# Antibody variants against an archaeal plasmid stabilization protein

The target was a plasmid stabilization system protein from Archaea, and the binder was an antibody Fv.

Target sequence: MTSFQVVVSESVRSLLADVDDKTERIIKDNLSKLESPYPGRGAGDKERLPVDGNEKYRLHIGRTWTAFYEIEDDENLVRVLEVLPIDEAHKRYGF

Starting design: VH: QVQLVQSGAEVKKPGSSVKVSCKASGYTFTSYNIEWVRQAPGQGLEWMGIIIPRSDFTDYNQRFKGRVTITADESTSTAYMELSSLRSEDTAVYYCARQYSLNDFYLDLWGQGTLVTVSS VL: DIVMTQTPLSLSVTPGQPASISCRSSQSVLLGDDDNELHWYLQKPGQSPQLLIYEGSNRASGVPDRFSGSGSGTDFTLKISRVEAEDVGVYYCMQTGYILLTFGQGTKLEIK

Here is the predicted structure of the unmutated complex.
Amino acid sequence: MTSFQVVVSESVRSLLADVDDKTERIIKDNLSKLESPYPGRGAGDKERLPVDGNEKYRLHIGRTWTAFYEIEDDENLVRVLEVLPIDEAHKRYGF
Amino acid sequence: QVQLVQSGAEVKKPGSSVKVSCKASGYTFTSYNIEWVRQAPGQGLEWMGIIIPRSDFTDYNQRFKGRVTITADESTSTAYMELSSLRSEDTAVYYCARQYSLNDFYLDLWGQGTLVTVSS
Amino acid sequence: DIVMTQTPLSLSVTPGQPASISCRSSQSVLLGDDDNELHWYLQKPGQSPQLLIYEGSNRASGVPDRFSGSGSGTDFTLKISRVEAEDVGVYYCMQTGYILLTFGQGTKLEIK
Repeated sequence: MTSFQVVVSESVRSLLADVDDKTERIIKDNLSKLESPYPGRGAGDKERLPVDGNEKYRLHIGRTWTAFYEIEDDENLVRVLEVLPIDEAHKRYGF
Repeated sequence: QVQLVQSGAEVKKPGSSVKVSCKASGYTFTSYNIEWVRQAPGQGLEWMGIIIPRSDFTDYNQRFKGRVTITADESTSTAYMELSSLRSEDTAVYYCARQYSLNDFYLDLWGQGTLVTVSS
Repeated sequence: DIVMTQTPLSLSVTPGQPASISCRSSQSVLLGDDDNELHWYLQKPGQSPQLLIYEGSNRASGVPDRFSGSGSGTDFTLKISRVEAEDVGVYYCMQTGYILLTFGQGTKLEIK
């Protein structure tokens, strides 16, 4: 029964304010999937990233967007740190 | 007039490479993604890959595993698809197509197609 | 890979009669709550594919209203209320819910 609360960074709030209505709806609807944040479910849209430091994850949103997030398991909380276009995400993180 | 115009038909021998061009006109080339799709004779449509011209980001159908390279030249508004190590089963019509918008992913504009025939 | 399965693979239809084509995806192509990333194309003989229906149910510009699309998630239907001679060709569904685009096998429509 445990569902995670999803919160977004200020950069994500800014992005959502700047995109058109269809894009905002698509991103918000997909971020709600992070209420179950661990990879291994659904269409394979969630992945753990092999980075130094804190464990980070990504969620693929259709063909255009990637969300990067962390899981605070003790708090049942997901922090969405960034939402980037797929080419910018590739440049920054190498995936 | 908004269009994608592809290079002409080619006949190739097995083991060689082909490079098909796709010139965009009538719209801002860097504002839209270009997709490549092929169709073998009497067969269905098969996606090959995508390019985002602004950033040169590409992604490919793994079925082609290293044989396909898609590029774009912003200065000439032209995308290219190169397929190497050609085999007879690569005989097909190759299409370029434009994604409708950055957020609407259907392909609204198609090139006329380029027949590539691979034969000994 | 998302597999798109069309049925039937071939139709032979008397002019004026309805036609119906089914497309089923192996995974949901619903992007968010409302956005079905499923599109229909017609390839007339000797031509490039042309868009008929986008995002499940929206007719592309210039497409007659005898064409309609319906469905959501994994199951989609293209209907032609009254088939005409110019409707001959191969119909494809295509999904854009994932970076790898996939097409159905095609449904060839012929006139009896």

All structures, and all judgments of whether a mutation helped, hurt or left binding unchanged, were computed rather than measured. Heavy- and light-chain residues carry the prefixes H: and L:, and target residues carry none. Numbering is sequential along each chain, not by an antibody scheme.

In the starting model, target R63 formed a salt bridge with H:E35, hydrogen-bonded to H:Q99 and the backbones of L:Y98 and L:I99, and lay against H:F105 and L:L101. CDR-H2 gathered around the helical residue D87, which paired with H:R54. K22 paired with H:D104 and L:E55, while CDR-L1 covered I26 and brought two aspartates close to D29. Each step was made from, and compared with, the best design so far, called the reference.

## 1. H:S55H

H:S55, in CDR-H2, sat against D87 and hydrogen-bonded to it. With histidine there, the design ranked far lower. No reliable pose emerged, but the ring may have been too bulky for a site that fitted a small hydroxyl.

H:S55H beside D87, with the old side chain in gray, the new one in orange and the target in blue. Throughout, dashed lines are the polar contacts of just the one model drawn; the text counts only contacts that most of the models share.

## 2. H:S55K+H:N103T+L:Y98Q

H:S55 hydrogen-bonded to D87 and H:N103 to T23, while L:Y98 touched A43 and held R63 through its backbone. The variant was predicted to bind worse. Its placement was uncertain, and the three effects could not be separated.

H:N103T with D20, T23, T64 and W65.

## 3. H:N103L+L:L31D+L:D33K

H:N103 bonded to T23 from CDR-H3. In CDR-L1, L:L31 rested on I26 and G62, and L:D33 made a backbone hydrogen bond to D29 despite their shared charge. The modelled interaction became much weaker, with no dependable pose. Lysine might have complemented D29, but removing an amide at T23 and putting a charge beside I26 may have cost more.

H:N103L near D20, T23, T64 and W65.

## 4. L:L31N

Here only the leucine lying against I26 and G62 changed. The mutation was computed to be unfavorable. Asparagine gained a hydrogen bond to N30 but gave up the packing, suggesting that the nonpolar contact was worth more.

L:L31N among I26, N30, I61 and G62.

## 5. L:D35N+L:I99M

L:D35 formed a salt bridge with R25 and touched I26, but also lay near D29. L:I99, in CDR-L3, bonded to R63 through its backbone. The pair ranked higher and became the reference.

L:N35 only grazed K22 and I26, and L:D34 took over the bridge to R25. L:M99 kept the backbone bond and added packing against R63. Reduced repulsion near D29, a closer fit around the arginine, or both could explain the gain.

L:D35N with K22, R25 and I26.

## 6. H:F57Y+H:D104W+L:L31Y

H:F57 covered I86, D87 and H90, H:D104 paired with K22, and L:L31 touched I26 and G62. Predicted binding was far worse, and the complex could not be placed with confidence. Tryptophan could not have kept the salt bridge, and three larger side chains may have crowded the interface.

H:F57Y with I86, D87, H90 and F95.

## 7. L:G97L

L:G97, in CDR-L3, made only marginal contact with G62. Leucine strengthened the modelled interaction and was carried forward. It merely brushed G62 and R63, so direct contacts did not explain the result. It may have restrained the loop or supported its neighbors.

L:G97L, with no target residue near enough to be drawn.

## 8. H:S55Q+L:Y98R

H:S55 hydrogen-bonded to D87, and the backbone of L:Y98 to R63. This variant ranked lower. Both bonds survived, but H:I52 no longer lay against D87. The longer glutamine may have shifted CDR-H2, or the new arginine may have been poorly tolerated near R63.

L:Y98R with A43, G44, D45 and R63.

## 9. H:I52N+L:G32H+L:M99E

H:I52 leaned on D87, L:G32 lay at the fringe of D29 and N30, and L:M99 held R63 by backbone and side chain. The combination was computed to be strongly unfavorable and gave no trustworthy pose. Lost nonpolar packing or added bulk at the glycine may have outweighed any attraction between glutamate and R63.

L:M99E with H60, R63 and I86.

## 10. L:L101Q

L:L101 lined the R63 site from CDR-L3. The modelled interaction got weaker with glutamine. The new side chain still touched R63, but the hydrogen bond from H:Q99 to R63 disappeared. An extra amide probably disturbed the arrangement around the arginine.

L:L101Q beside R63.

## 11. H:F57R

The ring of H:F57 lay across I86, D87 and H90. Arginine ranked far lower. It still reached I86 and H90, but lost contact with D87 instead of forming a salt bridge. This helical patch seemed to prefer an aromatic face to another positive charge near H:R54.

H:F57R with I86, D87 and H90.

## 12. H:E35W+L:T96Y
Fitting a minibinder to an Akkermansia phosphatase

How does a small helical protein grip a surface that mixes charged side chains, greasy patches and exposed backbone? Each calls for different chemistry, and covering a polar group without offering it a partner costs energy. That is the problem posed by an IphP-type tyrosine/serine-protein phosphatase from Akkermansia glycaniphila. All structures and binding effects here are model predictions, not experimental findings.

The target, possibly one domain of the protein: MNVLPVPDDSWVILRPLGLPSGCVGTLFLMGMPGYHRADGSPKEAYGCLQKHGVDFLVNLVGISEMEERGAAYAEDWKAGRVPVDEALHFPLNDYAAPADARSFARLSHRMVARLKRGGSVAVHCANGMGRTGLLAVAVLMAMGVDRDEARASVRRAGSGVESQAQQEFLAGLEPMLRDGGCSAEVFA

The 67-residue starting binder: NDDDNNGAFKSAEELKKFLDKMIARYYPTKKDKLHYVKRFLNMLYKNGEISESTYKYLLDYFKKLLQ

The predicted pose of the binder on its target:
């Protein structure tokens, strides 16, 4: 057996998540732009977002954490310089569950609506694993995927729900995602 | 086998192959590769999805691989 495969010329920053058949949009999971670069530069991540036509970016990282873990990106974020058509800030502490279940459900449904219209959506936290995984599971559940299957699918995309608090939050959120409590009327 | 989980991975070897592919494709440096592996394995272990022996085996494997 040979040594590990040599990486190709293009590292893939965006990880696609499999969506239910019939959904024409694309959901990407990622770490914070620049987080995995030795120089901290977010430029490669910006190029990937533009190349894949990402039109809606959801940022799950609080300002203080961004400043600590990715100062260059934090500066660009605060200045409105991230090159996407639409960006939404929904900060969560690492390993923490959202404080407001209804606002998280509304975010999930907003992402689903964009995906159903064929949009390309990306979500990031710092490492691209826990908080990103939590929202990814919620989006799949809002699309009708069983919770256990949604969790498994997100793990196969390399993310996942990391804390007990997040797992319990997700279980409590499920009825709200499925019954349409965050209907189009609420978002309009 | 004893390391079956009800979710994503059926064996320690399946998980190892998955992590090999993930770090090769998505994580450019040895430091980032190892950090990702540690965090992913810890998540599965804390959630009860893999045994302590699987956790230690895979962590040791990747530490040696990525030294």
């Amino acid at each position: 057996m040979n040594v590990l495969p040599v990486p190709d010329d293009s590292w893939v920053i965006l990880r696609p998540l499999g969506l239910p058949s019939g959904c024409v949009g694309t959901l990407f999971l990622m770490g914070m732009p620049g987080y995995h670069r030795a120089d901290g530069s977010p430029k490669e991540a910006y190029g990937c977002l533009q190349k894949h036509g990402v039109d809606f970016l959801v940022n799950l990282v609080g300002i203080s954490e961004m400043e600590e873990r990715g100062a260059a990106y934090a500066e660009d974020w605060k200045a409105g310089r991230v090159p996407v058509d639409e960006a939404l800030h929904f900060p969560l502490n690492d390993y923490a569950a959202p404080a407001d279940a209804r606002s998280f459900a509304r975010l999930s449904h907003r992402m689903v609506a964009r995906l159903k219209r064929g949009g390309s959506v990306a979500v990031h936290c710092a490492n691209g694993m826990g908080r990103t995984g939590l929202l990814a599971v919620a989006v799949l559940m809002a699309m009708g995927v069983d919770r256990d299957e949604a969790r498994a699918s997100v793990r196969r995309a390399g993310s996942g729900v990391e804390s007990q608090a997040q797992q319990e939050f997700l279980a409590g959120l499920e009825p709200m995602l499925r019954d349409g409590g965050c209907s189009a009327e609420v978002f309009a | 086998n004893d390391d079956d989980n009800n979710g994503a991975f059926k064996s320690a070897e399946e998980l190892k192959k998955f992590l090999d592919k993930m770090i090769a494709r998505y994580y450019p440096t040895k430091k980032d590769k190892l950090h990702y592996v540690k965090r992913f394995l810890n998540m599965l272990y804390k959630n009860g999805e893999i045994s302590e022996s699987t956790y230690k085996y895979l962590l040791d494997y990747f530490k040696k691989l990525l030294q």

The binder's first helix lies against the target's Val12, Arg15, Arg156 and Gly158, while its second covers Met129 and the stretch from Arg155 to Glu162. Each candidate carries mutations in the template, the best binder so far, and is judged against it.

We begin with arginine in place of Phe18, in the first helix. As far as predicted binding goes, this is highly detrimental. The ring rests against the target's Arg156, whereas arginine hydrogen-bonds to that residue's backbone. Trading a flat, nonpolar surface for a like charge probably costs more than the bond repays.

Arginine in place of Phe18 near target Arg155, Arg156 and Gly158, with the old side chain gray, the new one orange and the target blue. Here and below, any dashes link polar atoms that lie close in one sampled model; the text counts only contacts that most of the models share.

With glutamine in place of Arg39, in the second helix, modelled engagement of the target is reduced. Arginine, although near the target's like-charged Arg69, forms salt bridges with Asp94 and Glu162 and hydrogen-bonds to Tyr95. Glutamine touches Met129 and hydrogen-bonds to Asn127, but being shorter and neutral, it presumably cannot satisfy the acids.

---*---

What you have to do ->
Once the line with "H:S55 hydrogen-bonded to D87 and" is found in the records above, print exactly that line and every line after it through the line with "## 3. H:N103L+L:L31D+L:D33K".

Exercise result ->
H:S55 hydrogen-bonded to D87 and H:N103 to T23, while L:Y98 touched A43 and held R63 through its backbone. The variant was predicted to bind worse. Its placement was uncertain, and the three effects could not be separated.

H:N103T with D20, T23, T64 and W65.

## 3. H:N103L+L:L31D+L:D33K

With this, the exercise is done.